* **What you need to do**
Only lines holding the word "below" are needed; copy each of them from the material.

* **Provided information**
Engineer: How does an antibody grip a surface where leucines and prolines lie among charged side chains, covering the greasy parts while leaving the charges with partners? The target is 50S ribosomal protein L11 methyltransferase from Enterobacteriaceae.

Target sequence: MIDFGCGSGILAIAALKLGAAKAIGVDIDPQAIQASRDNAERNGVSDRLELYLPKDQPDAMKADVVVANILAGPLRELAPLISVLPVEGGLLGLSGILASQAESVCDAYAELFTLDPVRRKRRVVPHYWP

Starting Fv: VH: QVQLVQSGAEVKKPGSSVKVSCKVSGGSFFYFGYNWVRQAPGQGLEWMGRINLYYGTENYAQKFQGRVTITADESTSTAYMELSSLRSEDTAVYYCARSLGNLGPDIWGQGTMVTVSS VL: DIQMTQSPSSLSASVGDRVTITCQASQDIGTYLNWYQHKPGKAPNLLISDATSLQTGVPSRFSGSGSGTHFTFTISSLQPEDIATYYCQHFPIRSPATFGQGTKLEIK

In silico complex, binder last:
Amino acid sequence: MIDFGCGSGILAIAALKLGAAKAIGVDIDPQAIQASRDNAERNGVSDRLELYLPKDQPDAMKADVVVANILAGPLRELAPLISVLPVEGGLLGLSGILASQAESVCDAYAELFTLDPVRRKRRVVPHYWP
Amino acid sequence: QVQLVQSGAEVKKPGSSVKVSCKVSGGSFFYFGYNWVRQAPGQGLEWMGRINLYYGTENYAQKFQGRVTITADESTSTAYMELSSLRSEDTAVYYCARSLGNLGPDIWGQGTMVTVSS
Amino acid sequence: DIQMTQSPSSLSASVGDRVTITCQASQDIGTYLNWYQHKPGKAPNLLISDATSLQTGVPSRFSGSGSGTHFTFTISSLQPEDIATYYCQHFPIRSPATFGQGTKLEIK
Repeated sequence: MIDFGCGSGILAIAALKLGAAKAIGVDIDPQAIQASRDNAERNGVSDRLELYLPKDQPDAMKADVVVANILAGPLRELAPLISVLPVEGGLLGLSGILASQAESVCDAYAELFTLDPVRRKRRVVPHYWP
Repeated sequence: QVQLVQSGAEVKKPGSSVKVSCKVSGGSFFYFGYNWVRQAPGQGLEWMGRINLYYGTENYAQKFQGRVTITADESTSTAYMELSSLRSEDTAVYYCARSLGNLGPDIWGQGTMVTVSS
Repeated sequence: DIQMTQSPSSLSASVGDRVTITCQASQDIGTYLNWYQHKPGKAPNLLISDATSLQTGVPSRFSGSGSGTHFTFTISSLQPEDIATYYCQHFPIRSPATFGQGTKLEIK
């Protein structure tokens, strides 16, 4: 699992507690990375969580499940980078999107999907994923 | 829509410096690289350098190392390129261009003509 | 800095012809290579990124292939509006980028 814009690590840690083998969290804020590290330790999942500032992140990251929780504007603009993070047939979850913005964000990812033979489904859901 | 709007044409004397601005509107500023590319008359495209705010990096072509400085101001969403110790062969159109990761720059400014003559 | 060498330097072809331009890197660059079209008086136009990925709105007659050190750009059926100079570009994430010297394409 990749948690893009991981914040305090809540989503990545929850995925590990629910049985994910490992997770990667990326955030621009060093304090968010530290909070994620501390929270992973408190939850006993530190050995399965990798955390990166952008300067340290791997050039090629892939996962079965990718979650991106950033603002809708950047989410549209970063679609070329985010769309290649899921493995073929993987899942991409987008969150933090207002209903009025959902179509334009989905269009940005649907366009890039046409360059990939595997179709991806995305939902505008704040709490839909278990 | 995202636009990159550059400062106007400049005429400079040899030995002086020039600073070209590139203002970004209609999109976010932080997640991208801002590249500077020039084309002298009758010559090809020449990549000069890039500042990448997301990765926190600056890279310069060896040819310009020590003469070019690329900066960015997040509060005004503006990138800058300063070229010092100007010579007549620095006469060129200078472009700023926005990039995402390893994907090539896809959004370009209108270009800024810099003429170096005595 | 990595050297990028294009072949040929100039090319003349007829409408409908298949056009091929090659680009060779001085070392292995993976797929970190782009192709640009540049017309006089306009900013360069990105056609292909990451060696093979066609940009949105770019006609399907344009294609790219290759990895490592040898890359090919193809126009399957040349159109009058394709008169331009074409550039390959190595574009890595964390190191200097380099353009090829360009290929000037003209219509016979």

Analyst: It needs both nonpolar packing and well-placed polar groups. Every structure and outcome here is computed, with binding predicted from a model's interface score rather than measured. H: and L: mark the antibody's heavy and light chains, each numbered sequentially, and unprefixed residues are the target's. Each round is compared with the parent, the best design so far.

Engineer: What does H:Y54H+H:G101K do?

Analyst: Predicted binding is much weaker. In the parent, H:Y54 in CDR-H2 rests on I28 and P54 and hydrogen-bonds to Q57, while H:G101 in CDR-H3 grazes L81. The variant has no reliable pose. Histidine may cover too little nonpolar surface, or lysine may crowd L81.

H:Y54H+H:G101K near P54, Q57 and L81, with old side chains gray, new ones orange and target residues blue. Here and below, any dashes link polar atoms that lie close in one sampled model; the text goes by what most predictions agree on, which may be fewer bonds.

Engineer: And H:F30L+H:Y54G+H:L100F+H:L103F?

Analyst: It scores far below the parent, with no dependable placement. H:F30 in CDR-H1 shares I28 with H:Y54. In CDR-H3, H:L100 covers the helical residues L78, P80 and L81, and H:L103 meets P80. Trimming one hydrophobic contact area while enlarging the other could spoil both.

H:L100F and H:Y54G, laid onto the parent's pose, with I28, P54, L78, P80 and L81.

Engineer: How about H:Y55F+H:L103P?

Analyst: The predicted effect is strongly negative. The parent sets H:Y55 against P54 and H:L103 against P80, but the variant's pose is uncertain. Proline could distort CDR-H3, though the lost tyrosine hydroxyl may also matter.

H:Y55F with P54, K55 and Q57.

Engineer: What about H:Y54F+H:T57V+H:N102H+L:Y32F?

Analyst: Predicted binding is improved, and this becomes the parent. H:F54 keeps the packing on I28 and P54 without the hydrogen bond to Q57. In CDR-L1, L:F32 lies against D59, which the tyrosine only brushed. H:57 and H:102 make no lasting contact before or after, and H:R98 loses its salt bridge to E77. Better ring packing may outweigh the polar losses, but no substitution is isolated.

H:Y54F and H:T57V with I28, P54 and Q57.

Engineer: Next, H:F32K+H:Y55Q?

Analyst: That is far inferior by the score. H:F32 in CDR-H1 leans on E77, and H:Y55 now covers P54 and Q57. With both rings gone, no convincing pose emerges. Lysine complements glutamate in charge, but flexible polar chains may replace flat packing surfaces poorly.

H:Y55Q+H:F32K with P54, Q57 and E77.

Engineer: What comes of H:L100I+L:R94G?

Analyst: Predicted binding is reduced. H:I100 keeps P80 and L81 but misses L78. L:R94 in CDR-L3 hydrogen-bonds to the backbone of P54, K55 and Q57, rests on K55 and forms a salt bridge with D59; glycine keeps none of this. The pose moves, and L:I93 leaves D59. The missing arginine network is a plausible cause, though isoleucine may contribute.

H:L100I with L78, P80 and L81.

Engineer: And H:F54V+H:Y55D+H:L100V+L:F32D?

* **Answer to this task**
H:Y54H+H:G101K near P54, Q57 and L81, with old side chains gray, new ones orange and target residues blue. Here and below, any dashes link polar atoms that lie close in one sampled model; the text goes by what most predictions agree on, which may be fewer bonds.
Analyst: It scores far below the parent, with no dependable placement. H:F30 in CDR-H1 shares I28 with H:Y54. In CDR-H3, H:L100 covers the helical residues L78, P80 and L81, and H:L103 meets P80. Trimming one hydrophobic contact area while enlarging the other could spoil both.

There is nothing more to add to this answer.